= The Little Witch =

1957 German children's book by Otfried Preußler

The Little Witch is a children's book written by Otfried Preußler, first published in 1957. Since then, the book has been translated into 47 different languages. All editions include illustrations by Winnie Gebhardt-Gayler.

== Plot ==

Together with her talking raven Abraxas, the Little Witch lives in a tiny warped house in the woods. Her biggest dream is to fly around the Blocksberg together with all the great witches. But one Walpurgis Night, when she tries to join the other witches without permission, she gets caught. As punishment the witches burn her broom but promise her, she will be allowed to participate at the next Walpurgis Night, if she has become a “Good Witch” until then.

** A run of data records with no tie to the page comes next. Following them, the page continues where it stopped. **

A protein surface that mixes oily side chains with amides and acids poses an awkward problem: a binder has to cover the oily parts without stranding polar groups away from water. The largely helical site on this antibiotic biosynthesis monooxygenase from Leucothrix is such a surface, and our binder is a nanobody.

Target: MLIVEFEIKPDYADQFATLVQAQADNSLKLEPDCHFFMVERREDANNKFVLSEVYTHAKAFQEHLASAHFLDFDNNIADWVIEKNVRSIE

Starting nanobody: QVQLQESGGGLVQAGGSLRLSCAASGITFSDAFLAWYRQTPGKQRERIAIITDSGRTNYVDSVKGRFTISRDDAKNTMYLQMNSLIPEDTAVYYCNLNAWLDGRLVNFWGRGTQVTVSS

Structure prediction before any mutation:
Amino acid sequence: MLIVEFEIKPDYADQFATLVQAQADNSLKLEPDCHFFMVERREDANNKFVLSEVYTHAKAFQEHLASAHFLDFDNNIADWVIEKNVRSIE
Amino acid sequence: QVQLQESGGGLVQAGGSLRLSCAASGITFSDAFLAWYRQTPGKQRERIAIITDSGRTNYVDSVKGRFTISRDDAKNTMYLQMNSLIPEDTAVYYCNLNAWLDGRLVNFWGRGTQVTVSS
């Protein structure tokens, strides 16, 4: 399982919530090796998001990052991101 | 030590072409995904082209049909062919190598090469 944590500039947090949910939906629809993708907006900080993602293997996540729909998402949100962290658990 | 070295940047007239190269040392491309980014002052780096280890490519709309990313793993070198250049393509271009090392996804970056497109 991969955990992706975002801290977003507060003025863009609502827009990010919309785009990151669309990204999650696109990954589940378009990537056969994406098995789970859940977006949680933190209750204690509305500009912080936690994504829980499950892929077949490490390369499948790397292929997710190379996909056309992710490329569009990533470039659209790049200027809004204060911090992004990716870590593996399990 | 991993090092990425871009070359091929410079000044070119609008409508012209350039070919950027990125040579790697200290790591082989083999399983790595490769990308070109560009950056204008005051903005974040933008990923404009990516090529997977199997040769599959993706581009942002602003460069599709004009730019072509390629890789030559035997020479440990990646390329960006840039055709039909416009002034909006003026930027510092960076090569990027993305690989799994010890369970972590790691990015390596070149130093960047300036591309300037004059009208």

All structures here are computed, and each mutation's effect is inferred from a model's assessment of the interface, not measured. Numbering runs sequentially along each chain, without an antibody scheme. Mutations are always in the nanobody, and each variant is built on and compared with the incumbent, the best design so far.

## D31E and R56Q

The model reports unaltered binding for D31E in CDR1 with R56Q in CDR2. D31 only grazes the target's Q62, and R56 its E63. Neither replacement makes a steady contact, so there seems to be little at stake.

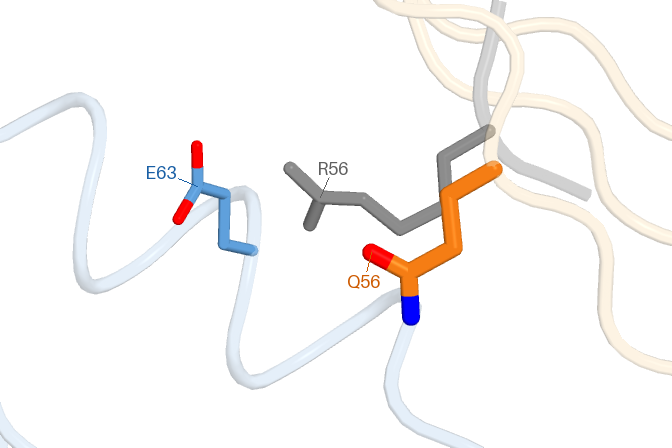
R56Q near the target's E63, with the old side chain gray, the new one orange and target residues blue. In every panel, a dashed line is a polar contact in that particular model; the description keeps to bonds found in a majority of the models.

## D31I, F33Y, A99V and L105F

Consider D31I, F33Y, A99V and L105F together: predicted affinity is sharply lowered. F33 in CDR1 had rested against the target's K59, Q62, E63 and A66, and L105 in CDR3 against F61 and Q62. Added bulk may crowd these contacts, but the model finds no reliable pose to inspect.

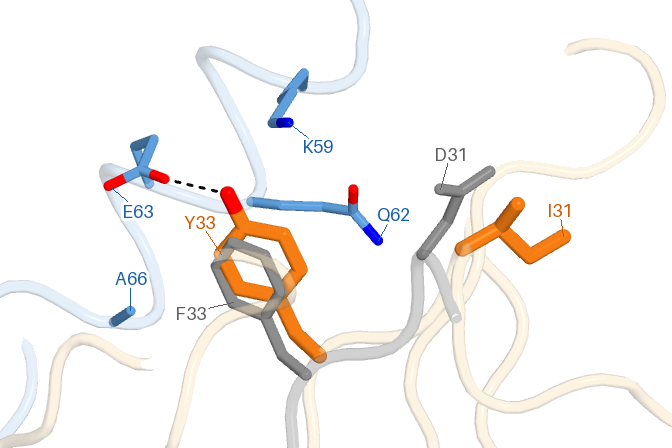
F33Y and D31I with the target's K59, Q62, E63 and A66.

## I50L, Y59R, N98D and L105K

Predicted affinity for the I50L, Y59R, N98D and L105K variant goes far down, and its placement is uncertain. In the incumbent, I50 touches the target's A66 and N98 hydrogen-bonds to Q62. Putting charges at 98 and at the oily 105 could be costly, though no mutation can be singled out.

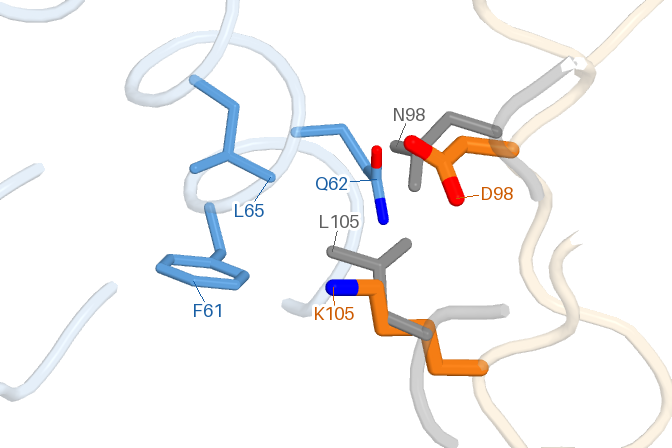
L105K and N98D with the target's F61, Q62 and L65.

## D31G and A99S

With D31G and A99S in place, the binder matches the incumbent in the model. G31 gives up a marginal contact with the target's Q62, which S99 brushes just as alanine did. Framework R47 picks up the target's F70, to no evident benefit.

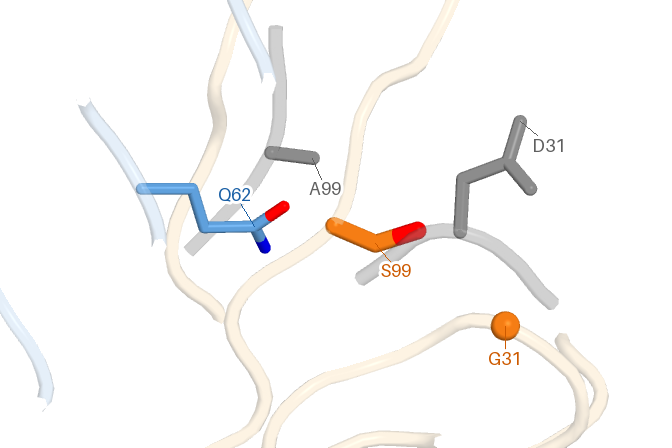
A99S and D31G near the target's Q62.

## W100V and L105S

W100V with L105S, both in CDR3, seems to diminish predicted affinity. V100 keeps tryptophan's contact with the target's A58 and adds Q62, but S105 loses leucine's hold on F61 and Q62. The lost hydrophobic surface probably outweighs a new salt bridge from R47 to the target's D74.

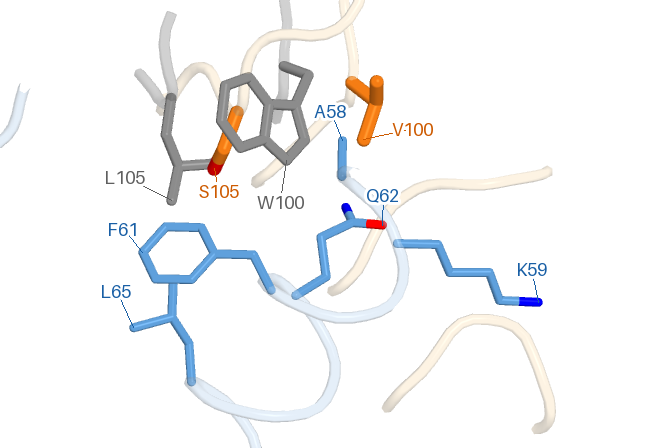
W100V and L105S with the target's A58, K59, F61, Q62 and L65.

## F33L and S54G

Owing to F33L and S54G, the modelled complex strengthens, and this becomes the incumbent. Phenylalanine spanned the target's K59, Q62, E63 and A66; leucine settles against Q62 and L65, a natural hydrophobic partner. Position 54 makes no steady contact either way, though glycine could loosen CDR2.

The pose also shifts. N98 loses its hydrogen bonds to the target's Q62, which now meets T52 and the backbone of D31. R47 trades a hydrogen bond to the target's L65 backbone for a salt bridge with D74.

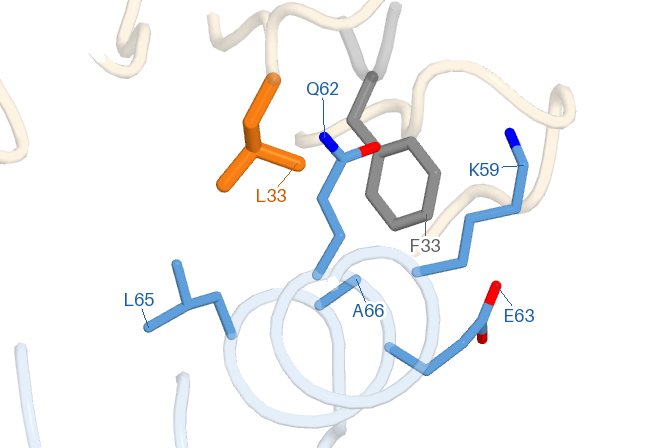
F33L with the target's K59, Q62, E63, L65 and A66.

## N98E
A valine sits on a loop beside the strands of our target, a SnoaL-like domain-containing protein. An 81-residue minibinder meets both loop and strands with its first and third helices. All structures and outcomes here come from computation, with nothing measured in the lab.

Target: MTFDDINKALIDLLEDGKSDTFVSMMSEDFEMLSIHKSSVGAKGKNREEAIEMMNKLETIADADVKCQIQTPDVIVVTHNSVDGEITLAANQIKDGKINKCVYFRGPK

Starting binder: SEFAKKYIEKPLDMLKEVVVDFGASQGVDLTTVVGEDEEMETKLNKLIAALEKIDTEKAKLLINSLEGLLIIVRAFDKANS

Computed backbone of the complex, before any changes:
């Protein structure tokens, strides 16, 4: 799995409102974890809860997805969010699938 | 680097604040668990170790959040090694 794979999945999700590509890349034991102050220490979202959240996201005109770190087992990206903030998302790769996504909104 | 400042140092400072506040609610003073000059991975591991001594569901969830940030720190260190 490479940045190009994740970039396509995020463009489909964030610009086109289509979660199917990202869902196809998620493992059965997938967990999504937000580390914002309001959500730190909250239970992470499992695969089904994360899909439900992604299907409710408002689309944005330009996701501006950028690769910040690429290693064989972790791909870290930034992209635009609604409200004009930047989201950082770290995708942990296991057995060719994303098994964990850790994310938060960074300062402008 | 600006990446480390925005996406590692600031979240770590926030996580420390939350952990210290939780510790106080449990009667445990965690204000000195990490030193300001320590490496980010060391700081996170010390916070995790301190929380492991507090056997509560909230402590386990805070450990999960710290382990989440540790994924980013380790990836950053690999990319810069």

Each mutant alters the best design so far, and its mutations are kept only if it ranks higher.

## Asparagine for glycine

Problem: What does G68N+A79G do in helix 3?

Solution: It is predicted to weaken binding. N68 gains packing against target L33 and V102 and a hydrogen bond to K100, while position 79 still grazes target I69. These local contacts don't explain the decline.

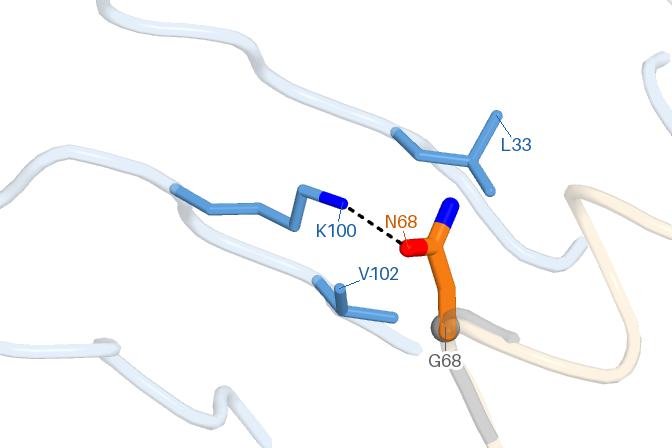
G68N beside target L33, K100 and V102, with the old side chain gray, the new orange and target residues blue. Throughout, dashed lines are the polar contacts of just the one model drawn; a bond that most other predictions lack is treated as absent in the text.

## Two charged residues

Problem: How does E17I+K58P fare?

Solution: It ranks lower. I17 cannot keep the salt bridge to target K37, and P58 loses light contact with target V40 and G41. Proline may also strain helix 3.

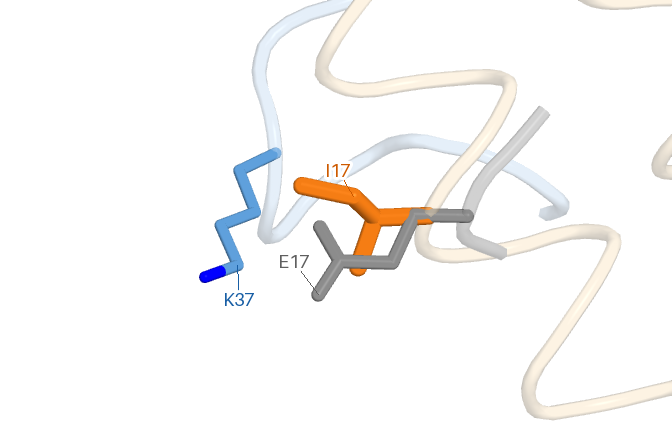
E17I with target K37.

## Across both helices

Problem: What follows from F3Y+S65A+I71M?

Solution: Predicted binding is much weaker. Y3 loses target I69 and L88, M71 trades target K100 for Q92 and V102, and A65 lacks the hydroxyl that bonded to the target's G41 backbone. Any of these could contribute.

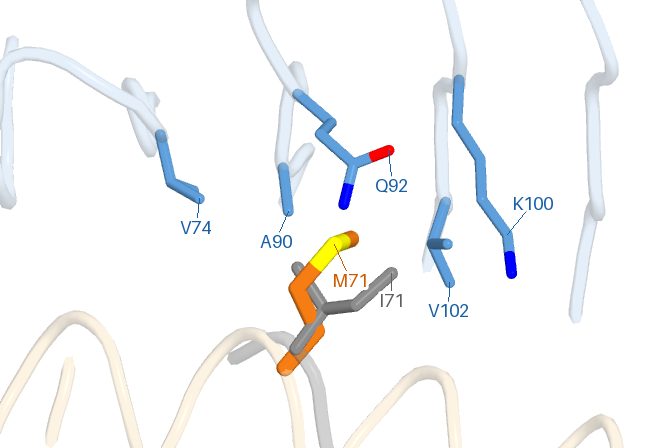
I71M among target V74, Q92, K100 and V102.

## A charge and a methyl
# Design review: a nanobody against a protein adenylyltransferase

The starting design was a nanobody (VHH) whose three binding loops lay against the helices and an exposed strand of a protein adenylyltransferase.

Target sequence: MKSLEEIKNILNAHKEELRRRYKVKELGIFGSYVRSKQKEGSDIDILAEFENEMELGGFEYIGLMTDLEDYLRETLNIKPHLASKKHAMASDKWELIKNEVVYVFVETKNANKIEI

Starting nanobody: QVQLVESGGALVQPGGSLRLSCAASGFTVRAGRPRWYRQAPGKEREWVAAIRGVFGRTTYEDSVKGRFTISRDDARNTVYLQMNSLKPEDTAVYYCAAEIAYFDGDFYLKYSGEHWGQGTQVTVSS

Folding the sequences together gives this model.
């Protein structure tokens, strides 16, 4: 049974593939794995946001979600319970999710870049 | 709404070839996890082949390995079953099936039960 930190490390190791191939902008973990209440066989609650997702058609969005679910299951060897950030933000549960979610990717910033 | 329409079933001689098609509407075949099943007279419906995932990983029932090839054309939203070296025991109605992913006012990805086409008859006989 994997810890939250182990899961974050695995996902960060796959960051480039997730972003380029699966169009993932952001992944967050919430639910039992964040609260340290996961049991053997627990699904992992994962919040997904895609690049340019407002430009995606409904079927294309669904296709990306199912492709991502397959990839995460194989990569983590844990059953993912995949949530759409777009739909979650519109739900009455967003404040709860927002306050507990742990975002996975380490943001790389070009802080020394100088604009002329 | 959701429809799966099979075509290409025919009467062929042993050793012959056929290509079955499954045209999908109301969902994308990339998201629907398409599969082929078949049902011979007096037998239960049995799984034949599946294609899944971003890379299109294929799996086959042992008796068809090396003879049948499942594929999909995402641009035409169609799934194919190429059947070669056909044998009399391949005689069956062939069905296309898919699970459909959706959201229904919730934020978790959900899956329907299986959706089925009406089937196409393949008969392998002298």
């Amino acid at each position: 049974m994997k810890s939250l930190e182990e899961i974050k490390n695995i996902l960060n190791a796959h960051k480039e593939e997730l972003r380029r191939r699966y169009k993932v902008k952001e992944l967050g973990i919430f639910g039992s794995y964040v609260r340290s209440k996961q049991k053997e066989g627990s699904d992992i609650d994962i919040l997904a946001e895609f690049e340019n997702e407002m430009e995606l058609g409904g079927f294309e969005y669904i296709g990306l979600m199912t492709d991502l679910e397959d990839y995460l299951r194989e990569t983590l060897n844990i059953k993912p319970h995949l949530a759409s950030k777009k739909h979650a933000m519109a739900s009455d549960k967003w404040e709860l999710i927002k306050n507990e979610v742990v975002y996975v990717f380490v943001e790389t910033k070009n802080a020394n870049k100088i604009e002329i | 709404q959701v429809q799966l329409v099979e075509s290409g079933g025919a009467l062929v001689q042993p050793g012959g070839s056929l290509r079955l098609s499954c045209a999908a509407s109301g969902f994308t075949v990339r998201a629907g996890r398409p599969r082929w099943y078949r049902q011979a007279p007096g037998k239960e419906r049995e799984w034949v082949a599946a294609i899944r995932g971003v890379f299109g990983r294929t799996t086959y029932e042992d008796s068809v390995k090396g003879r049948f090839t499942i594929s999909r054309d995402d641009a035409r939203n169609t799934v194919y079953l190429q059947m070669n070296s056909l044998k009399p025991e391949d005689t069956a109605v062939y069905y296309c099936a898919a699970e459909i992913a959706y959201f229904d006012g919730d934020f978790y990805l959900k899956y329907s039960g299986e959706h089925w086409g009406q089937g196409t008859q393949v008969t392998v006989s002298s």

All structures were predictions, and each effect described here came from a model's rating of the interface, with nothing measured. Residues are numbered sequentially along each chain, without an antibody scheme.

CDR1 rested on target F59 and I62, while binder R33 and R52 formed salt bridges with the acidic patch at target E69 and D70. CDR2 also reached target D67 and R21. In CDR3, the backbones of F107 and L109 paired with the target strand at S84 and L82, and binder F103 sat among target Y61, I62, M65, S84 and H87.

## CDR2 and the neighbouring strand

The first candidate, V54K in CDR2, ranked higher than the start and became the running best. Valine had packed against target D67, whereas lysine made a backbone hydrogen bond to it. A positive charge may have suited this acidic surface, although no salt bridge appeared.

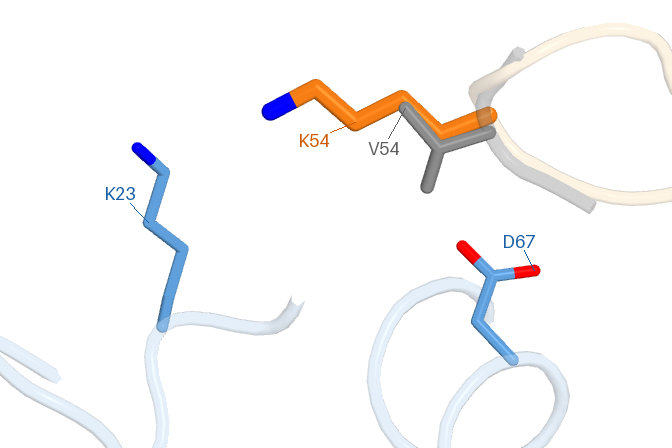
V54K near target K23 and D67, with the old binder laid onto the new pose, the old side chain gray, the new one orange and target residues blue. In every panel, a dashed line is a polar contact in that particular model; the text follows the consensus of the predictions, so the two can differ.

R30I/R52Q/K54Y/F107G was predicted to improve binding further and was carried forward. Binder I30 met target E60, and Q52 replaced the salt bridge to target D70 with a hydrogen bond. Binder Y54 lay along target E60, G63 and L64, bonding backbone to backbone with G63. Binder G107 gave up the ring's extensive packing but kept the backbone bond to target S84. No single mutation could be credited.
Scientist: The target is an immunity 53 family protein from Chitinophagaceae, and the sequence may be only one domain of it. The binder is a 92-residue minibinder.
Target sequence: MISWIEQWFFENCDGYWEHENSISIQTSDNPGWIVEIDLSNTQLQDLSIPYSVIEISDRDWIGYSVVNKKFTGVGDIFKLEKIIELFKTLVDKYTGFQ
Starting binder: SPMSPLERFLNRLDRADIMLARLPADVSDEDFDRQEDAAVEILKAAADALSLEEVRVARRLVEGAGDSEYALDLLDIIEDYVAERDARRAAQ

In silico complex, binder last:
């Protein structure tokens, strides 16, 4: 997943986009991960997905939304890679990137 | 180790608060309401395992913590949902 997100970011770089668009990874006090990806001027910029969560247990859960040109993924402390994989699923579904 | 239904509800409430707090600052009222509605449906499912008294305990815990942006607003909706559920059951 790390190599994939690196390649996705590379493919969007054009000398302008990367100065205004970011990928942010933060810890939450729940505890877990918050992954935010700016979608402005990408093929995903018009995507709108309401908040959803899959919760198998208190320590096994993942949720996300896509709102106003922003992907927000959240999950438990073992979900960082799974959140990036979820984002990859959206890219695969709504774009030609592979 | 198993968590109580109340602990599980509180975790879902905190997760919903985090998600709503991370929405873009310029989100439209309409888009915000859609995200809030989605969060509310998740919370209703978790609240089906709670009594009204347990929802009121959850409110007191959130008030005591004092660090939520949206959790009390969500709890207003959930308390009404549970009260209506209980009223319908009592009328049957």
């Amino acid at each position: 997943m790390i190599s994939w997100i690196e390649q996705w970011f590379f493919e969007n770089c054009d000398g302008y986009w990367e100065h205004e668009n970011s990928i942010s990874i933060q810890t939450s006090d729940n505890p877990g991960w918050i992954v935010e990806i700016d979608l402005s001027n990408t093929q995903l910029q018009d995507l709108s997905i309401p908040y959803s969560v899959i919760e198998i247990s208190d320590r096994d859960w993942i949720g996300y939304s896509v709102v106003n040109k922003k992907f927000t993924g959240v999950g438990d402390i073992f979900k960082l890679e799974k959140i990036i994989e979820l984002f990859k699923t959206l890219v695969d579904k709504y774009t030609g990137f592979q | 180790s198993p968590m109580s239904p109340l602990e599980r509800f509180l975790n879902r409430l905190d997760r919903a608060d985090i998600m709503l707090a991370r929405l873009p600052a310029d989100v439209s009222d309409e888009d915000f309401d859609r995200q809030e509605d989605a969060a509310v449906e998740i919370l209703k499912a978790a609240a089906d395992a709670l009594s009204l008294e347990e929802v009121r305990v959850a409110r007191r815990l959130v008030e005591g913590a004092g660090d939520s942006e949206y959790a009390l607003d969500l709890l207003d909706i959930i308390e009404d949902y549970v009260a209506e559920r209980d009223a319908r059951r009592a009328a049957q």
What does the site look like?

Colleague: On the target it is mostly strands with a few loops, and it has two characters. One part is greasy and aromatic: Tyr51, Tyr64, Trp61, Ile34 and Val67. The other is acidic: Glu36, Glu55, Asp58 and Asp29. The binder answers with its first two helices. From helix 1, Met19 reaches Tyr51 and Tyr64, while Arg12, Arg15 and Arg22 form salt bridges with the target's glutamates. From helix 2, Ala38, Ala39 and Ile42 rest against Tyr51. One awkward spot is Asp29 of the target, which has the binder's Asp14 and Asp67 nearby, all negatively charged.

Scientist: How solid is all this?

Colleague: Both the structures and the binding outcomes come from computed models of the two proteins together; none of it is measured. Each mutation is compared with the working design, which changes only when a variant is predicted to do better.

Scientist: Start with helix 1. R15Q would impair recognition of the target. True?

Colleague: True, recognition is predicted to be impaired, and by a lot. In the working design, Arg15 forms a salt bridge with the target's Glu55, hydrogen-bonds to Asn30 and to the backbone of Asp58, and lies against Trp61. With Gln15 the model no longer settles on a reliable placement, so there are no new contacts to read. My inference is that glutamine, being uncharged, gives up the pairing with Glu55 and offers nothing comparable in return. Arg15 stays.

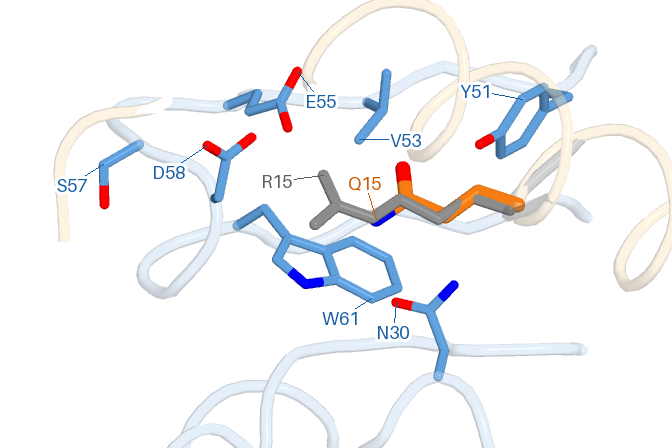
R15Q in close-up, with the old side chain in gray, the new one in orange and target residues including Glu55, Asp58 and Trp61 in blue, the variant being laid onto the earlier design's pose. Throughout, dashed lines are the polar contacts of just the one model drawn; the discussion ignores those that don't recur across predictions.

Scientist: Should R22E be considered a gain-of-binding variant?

Over one year, the Little Witch tries her best to do good, help people in need, punish villains, save animals, she even makes new friends. When she comes before the witch council again, to show what a good witch she has become, it becomes clear, that in their opinion a good witch has to be good at being evil. The council plans on punishing her with the chore to collect firewood for the Walpurgis Night pyre. But the Little Witch gets her revenge instead with casting a spell on the great witches and taking their spell books and brooms away, therefore rendering them powerless. She uses the books and brooms to make her own Walpurgis Night pyre.

== Characters ==

=== The Little Witch ===
The Little Witch is the main character of the story. She is 127 years old and thought to be kind and ambitious. She lives in the deep woods in a tiny house with a warped roof, a crooked chimney and rickety window shutters. She practices her magic for six hours every day, while sitting in front of the fire.

=== Abraxas ===
Abraxas is a speaking raven and the Little Witch's best friend. He is very smart and gives her advice in problematic situations. He also criticizes her errors while practicing witchcraft.

=== The Weather-Witch Rumpumpel ===
The witch named Rumpumpel is the Little Witch's opponent. Her talents lie especially within the area of weather. She discovers the Little Witch at the first Walpurgis night and takes her to the head witch. When the Little Witch is told to become a good witch, Rumpumpel tails her and reports her good deeds to the witch council.

=== Thomas and Vroni ===
Thomas and Vroni are the children of the village innkeeper. When they get lost in the woods while looking for mushrooms, they become friends with the Little Witch. She helps them to find their way back home. After that, Thomas and Vroni invite the Little Witch to come to the "Schützenfest" (= marksmen's fair) with them. At the festivities, a bull named Korbinian, who is Thomas' and Vroni's best friend, is supposed to be the reward for the "Schützenkönig" (= champion shot) and will be slaughtered for his win. To keep that from happening, the Little Witch enchants the guns so that only Thomas hits the target. He is crowned Schützenkönig and is allowed to keep the bull Korbinian.

=== The Head Witch ===
The head witch is the leader of the witches. She sits on a throne made out of oven forks and is described as evil but also cooperative. Her responsibility is the punishment of witches, for example when they use magic on Fridays, which is strictly forbidden. Unlike Rumpumpel and the other witches, the head witch was quite nice to the Little Witch initially. Though this sentiment changes when the witch council becomes aware of the Little Witch's good deeds.

== Origin ==

According to the author himself, the story of the Little Witch first came to life through bedtime stories he made up for his three daughters to take away their fear of evil witches. After retelling the stories at school and them becoming quite popular, he started writing them down.

In January 2013, a new edition planned by the "Thienemann Verlag" became subject of several media reports. In this new edition a few words were intended to be changed, words which were, according to the publisher, in need of modernization with respect to modern language use.

As examples the German words Neger, wichsen and Zigeuner were mentioned, all words that, stated by the publisher, are no longer used nor understood in their original semantic context.

The changes to the original were developed in cooperation with the author's family, that had rejected any text adjustments at first. The new edition was released in July 2013.